Você diz que: "Defendo que a primeira finalidade, punir como um fim em si mesmo, seja a mais importante das quatro. Se ela não é considerada, toda e qualquer punição torna-se potencialmente injusta. Isso porque ela é a única que leva em conta, necessariamente, a culpa ou inocência de quem é punido." Não faz sentido.
Isto porque, a prática de um crime é um antecedente lógico de qualquer punição, independentemente do seu escopo.
Se quiser dizer que punir por punir é a melhor medida de política criminal, tudo bem. Agora, acho meio falacioso sustentar que apenas a finalidade "punir" é que leva em conta a culpa ou inocência...

Joel Pinheiro disse...

Claro que ela é. Se o objetivo é restaurar a justiça, então é necessário que o punido seja o culpado pelo crime.

Se o objetivo for algum benefício social que decorra da punição, então é possível, em diversos casos, que a punição de um inocente traga tais benefícios, e portanto seja aceitável à luz deles.
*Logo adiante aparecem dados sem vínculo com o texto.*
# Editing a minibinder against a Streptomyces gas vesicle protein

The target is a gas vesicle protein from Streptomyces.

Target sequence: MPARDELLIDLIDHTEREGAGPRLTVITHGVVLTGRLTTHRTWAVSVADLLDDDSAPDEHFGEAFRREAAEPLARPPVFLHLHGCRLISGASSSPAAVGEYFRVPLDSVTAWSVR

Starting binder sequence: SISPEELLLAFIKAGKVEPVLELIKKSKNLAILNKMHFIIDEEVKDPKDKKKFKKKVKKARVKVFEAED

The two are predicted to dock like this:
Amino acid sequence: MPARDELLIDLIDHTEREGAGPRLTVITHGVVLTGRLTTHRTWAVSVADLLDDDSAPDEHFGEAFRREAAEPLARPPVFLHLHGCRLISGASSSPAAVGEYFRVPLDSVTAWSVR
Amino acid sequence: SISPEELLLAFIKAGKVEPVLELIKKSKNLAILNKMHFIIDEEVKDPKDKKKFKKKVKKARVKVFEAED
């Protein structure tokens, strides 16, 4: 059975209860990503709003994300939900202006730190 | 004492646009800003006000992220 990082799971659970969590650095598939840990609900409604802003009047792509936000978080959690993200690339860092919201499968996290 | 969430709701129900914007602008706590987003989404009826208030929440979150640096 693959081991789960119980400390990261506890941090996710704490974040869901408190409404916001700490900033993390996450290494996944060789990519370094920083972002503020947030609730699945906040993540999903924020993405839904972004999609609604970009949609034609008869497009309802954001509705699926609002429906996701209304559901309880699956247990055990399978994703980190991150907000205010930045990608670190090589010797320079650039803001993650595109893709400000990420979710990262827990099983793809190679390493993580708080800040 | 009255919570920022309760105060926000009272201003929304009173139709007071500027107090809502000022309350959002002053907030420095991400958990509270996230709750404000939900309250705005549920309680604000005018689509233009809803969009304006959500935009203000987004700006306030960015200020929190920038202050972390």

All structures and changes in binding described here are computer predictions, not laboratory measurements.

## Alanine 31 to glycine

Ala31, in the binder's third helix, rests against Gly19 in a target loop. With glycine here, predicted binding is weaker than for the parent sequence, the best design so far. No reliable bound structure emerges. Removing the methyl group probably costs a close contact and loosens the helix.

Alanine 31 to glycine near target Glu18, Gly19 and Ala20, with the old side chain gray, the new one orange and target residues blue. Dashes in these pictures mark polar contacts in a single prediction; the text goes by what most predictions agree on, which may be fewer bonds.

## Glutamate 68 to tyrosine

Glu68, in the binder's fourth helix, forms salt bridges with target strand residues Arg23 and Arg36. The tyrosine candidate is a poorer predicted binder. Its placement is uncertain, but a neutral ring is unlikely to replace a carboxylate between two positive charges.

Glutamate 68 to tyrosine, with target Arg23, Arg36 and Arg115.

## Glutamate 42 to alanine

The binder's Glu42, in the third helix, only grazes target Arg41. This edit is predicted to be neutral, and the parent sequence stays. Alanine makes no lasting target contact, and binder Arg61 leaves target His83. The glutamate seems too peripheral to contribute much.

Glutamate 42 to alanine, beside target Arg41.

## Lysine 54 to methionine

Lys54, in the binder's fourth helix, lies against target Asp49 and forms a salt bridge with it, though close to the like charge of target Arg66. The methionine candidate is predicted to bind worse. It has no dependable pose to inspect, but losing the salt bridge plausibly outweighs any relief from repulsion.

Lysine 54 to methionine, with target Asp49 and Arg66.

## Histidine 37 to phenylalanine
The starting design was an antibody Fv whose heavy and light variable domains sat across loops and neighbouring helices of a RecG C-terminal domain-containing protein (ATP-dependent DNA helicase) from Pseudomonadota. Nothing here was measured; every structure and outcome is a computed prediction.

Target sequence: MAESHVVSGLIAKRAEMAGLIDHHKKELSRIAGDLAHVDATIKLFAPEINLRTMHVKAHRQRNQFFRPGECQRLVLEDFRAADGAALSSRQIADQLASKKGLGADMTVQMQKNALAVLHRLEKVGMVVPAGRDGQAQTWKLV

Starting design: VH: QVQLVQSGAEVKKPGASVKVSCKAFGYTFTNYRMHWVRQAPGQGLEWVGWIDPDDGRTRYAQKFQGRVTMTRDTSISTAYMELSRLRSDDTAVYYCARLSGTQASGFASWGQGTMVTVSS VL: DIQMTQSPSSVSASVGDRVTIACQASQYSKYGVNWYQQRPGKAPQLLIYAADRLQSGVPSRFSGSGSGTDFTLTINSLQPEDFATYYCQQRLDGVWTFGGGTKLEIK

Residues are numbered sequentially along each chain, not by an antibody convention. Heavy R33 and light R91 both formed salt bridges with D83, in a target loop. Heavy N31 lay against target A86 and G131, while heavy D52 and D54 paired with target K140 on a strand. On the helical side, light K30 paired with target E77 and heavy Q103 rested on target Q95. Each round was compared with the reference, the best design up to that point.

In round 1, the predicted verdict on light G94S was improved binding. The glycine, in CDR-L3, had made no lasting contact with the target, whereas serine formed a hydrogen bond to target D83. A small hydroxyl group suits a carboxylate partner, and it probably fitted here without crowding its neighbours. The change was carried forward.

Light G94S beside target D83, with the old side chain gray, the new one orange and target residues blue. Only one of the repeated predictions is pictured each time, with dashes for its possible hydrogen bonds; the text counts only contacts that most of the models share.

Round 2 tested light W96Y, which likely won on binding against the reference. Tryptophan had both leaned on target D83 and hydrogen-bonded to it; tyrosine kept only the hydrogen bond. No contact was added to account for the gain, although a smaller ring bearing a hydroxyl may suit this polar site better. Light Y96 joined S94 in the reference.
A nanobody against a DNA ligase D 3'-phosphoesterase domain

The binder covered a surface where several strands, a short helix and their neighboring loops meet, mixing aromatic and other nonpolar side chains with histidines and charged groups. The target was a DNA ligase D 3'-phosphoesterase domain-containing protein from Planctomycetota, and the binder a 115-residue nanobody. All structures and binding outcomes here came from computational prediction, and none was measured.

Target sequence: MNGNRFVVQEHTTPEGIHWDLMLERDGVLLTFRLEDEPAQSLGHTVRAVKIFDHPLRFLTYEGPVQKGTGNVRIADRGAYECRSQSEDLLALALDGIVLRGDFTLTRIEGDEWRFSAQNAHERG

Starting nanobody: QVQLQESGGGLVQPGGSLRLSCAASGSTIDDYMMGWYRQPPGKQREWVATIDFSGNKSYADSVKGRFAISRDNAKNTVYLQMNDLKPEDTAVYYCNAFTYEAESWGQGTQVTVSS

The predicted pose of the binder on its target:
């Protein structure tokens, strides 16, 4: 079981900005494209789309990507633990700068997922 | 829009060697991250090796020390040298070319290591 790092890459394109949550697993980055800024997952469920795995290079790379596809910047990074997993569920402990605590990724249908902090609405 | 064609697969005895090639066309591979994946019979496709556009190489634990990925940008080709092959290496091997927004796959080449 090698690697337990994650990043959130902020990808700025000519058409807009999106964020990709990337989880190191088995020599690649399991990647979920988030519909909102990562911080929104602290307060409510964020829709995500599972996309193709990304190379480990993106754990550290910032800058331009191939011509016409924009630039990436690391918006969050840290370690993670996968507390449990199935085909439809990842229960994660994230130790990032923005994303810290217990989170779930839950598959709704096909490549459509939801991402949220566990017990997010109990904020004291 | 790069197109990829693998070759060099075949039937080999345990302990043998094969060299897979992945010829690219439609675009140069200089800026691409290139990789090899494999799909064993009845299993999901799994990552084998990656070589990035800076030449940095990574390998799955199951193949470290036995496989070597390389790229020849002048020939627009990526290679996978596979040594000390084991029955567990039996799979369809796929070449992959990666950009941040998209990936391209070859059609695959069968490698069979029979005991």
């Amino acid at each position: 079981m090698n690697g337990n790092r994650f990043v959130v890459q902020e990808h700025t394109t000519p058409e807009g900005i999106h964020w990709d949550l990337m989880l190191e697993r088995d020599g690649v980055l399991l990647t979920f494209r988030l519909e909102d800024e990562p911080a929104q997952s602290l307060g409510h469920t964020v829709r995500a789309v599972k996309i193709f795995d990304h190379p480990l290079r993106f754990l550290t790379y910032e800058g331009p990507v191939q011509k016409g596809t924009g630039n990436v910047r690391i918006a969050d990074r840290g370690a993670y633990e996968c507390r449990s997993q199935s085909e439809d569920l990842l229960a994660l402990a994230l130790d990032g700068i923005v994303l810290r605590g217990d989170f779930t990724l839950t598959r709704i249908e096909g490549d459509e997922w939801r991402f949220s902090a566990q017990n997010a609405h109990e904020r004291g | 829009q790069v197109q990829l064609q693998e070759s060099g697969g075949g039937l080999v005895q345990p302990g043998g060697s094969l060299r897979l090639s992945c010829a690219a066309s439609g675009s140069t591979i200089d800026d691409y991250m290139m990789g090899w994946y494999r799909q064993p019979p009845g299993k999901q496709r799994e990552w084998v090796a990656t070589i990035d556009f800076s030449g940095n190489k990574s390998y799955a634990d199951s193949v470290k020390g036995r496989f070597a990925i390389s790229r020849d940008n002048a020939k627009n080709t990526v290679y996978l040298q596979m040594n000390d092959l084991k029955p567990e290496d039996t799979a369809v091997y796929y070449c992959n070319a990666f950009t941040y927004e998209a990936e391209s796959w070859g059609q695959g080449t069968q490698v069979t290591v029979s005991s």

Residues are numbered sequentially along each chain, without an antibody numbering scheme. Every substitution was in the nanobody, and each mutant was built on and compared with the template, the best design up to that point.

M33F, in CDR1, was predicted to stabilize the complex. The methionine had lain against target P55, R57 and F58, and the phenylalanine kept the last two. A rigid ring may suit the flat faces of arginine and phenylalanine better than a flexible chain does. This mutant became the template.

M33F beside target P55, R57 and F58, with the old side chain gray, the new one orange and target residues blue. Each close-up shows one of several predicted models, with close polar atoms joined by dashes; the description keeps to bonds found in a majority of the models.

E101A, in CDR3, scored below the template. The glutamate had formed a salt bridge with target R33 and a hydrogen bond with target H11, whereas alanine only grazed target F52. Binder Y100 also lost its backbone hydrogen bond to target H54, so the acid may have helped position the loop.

Se você quer restaurar a justiça, então precisa punir o culpado. Se quiser educar alguém ou tornar a sociedade mais segura, não é necessário que o punido seja sempre o culpado.

d. chiaretti disse...

Mas você está colocando a situação de que modo? Pelo que entendi no texto, tanto na hipótese de justiça retributiva, ou seja, punição pura e simples, quanto na chamada restitutiva, que visa "regenerar" o sujeito ou qualquer coisa do tipo, o antecedente seria um crime.
Ou não? Seria possível tentar, hmmm, "reabilitar" alguém sem que ele tivesse dado qualquer causa para tanto?

Joel Pinheiro disse...

Boa pergunta. Parece-me que é possível. Afinal, há pessoas que têm todas as características que levam alguém a cometer um crime, mas ainda não cometeram crime algum.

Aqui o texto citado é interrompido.